Windows pty (CreatePseudoConsole, Win10 1809+) is parked behind an explicit ENOSYS. Its lifecycle (HPCON handles, ResizePseudoConsole, ClosePseudoConsole, separate read/write pipes) is substantially different from the POSIX flow and will live in a dedicated layer when it lands.

Errno surface

Every error materialises as ProcessException carrying:

  • code — POSIX-style string (ENOENT, ESRCH, EPERM, ECHILD, EINVAL, ENOSYS, …).
  • errno — numeric value on the originating platform (resolved via FsErrno.numberFor for OS-correctness; e.g. EAGAIN is 11 on Linux but 35 on macOS).
  • syscall — the operation that failed (spawn, kill, tcsetattr, posix_openpt, …).
  • operand — the executable path, signal name, or pid as a stringified integer.
FsErrno's table was extended with ESRCH (3), ECHILD (10), and ENOTTY (25) to cover the codes the process layer needs that the fs layer does not.

Threading

Every method is thread-safe. The handle table is a ConcurrentHashMap. Stdio streams returned from the surface are owned by the underlying Process — the JDK closes them when the process exits, but consumers may close them earlier (e.g. closing stdin to signal EOF after writing).

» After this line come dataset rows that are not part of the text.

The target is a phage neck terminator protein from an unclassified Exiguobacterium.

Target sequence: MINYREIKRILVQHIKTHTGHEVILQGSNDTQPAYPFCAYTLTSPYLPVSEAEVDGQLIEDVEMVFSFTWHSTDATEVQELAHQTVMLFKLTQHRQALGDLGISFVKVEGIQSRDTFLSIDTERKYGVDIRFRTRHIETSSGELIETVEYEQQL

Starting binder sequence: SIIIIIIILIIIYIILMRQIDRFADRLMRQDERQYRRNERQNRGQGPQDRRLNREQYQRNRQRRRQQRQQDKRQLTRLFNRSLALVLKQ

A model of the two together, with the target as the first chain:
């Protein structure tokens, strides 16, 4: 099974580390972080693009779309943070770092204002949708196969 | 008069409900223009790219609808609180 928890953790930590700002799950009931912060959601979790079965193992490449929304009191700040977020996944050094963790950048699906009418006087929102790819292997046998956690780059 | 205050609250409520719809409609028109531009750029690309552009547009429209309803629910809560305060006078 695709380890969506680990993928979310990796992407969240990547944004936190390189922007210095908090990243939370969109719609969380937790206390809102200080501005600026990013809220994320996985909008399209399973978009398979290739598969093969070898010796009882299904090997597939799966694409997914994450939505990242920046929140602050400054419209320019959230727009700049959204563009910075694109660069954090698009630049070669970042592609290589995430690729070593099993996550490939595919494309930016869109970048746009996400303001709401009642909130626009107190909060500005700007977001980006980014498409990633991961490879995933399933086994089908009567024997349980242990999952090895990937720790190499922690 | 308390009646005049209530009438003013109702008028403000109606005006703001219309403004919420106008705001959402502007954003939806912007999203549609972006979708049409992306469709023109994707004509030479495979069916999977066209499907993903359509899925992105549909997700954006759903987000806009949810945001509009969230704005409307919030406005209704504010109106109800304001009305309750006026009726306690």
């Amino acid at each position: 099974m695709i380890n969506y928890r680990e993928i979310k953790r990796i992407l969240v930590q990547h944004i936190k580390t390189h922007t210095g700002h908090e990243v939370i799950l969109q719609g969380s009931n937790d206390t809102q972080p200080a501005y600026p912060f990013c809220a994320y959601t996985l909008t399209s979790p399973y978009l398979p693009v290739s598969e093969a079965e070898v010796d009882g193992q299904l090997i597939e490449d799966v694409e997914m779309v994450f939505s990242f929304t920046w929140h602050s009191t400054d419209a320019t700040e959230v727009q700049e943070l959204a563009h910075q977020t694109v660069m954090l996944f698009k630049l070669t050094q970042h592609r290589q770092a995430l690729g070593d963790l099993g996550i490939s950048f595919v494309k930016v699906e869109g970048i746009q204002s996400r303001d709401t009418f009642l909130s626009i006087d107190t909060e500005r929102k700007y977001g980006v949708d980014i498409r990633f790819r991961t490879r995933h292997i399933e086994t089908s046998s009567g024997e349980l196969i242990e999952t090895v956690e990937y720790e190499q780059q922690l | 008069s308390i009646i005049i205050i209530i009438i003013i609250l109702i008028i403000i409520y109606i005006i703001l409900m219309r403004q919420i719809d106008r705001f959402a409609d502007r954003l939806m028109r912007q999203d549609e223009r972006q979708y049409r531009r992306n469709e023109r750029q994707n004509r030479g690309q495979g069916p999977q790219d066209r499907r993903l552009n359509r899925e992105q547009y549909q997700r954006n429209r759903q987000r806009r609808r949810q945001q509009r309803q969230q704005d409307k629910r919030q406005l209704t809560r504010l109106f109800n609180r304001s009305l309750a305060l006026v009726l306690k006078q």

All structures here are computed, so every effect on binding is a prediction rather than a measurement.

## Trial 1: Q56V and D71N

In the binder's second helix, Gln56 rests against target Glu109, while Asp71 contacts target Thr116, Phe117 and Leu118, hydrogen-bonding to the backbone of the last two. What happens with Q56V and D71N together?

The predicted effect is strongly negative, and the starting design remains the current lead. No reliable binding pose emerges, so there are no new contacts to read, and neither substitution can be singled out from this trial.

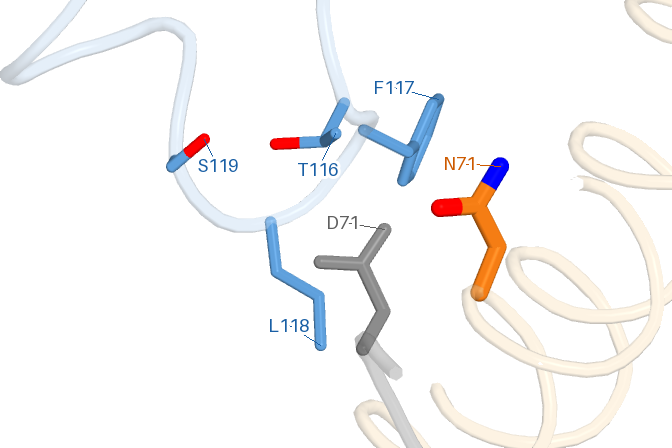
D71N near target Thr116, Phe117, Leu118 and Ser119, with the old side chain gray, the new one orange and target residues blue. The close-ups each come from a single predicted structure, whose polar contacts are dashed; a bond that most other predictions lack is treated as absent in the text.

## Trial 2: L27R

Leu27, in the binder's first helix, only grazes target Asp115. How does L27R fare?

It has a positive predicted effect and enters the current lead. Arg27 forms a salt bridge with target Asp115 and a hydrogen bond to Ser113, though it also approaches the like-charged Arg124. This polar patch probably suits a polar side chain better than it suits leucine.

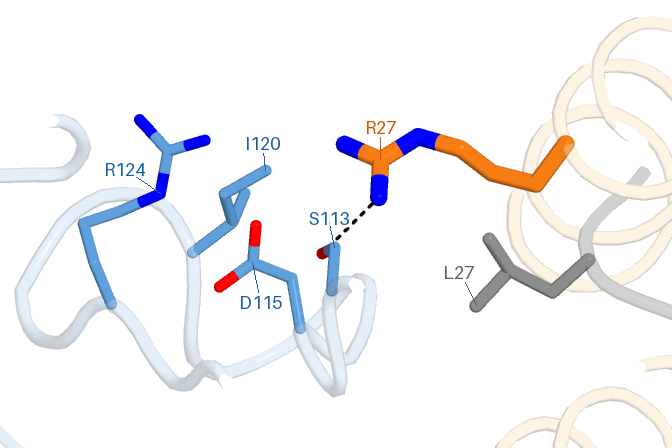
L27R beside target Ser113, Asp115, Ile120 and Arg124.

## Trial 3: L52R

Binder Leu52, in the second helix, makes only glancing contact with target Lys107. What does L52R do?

Raw-mode and saved-console-mode caches are also ConcurrentHashMaps, so a multi-threaded REPL that toggles raw mode from a different thread than the one running the read loop is safe.

Naming

The package is process.host rather than process.native: native is a Java reserved keyword. host matches the HostEnvironment and fs.host naming used elsewhere for host-side / sandbox-mediated capabilities.